Sweet peppadew peppers and briny capers transform ordinary canned tuna into a vibrant, Mediterranean-inspired meal. You'll toss tender orecchiette with crisp celery, juicy cherry tomatoes, and a sharp balsamic dressing that cuts right through the richness of the fish. Fresh rocket leaves add a peppery finish just before eating. It's a reliable option when you need a sturdy make-ahead lunch or a light dinner that doesn't require turning on the oven for long.
Prep
15 min
Cook
15 min
Total
20 min
Servings
4
Course
Salad
Ingredients
350g/12oz orecchiette
225g jar tuna in spring water, drained and flaked
1 tbsp capers, drained
10 peppadew peppers from a jar, drained and chopped
1 celery heart, sliced
140g/5oz yellow, red or a mixture of cherry tomatoes, halved
75ml/2½fl oz balsamic vinegar
3 tbsp extra-virgin olive oil
100g bag rocket leaves
Instructions
1Boil the orecchiette following the package directions until tender. Drain the pasta, then rinse it thoroughly under cold water. This stops the cooking process and washes away excess starch so the noodles don't stick together. Drain well and transfer to a large mixing bowl.

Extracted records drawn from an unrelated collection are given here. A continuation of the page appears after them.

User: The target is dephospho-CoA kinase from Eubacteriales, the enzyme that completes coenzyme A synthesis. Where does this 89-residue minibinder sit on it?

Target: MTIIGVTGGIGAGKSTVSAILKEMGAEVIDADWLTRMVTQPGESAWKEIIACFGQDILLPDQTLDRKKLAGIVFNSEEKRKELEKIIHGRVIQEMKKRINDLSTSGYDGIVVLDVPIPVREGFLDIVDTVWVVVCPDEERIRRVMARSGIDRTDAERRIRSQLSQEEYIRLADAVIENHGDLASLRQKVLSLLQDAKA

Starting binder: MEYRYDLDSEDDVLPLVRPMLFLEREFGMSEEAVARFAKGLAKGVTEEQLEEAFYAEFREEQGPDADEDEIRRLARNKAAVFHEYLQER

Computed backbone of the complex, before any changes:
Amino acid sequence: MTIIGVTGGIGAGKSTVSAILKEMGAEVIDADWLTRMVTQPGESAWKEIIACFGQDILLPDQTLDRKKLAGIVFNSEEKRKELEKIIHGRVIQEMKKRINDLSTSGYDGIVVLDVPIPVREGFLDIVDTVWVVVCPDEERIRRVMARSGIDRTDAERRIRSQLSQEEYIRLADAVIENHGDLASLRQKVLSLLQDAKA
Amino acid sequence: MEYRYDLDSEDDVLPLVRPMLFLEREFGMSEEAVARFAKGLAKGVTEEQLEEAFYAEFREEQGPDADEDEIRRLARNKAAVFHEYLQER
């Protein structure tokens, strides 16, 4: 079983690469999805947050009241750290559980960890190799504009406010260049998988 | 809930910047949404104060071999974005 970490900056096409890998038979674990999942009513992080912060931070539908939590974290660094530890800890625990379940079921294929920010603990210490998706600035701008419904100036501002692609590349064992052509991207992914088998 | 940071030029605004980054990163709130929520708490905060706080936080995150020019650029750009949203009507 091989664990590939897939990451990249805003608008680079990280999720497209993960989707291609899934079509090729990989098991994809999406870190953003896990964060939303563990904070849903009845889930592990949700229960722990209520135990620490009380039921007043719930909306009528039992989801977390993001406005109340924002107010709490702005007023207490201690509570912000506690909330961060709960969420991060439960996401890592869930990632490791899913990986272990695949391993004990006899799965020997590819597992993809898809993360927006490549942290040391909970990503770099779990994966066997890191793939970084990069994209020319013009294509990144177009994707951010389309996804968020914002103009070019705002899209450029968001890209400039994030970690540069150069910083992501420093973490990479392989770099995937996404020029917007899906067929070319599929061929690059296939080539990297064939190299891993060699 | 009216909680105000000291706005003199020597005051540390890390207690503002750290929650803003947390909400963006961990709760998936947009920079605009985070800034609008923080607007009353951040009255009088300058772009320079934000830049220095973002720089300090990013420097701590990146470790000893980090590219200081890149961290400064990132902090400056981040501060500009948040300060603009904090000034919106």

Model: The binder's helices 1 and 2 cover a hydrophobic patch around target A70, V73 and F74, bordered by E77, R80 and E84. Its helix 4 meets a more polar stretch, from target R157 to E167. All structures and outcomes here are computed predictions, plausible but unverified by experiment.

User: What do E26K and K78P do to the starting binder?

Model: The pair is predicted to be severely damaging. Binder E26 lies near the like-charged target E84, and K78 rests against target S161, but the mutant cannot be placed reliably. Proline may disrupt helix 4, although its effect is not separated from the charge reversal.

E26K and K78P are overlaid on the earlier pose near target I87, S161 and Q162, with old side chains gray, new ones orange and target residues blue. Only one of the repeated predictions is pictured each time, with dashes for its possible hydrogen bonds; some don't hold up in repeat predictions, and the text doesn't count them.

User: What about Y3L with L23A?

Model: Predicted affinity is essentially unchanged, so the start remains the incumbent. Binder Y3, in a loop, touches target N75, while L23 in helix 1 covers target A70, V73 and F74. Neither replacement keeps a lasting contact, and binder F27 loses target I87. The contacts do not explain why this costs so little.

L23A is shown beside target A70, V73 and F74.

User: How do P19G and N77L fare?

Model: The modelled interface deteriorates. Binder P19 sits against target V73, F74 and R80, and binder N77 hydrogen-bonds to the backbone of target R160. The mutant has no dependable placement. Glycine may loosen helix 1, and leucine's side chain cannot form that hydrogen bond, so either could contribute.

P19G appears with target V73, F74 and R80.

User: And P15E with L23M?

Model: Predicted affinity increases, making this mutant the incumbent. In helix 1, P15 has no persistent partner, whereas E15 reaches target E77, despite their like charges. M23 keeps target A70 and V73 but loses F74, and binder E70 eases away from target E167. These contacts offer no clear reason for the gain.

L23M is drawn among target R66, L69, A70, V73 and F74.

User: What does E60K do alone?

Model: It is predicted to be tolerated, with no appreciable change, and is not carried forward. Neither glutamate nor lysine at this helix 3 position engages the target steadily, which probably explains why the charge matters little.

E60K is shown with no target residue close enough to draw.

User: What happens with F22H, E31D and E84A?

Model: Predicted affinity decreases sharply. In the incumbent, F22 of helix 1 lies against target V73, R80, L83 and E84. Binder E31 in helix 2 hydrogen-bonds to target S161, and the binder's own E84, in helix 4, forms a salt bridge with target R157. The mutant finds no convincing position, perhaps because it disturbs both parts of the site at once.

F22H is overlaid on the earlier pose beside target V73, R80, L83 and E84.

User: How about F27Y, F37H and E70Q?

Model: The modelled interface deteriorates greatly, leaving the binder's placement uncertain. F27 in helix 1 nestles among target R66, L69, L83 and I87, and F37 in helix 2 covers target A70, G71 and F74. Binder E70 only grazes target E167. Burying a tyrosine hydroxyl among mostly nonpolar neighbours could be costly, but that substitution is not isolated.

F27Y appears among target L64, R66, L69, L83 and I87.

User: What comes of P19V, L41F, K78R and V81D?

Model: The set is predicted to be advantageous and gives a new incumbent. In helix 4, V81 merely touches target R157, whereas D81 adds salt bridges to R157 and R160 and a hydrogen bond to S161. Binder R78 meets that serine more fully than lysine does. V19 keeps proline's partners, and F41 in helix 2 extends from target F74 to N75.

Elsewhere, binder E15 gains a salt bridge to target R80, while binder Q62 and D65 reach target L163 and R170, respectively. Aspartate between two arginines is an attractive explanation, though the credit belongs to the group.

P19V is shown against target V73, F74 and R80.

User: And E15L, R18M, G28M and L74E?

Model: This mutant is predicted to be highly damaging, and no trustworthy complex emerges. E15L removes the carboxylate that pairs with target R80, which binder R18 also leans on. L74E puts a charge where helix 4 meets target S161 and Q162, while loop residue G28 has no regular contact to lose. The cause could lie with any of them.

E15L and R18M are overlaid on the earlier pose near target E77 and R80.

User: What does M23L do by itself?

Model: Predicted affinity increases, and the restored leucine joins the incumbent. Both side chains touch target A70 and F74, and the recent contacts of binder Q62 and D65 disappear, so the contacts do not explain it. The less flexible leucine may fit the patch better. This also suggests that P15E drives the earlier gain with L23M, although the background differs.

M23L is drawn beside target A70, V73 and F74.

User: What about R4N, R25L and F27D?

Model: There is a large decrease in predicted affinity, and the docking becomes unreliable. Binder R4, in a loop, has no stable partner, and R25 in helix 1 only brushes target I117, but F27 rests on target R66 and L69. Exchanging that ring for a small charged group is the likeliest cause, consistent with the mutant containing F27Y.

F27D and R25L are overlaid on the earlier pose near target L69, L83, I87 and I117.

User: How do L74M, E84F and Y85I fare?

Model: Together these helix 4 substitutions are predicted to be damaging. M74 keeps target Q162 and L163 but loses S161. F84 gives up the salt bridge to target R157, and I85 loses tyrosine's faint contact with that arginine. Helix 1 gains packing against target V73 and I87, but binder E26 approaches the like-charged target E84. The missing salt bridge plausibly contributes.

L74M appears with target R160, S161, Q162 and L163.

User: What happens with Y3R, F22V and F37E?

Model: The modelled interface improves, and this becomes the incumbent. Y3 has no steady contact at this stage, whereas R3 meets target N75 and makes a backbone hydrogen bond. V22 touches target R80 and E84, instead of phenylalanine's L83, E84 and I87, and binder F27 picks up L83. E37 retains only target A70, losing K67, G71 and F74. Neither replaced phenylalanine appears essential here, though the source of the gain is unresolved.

2Add the flaked tuna, capers, chopped peppadew peppers, sliced celery, cherry tomatoes, balsamic vinegar, and olive oil to the pasta. Season generously with salt and pepper, tossing well to coat everything evenly.
3Gently fold in the rocket leaves just before portioning into bowls so the greens stay crisp and fresh.
Nutrition
24g
Protein
10g
Fat
82g
Carbs
14g
Sugar
0.6mg
Sodium
Notes
Make ahead: You can prepare the pasta and mix it with the tuna, vegetables, and dressing up to a day in advance. Wait to fold in the rocket leaves until right before eating so they don't wilt.
Storage: Keep leftovers in an airtight container in the fridge for up to 3 days. The rocket will soften, but the flavors will continue to develop.
Swap: If you can't find peppadew peppers, chopped roasted red peppers make an excellent substitute.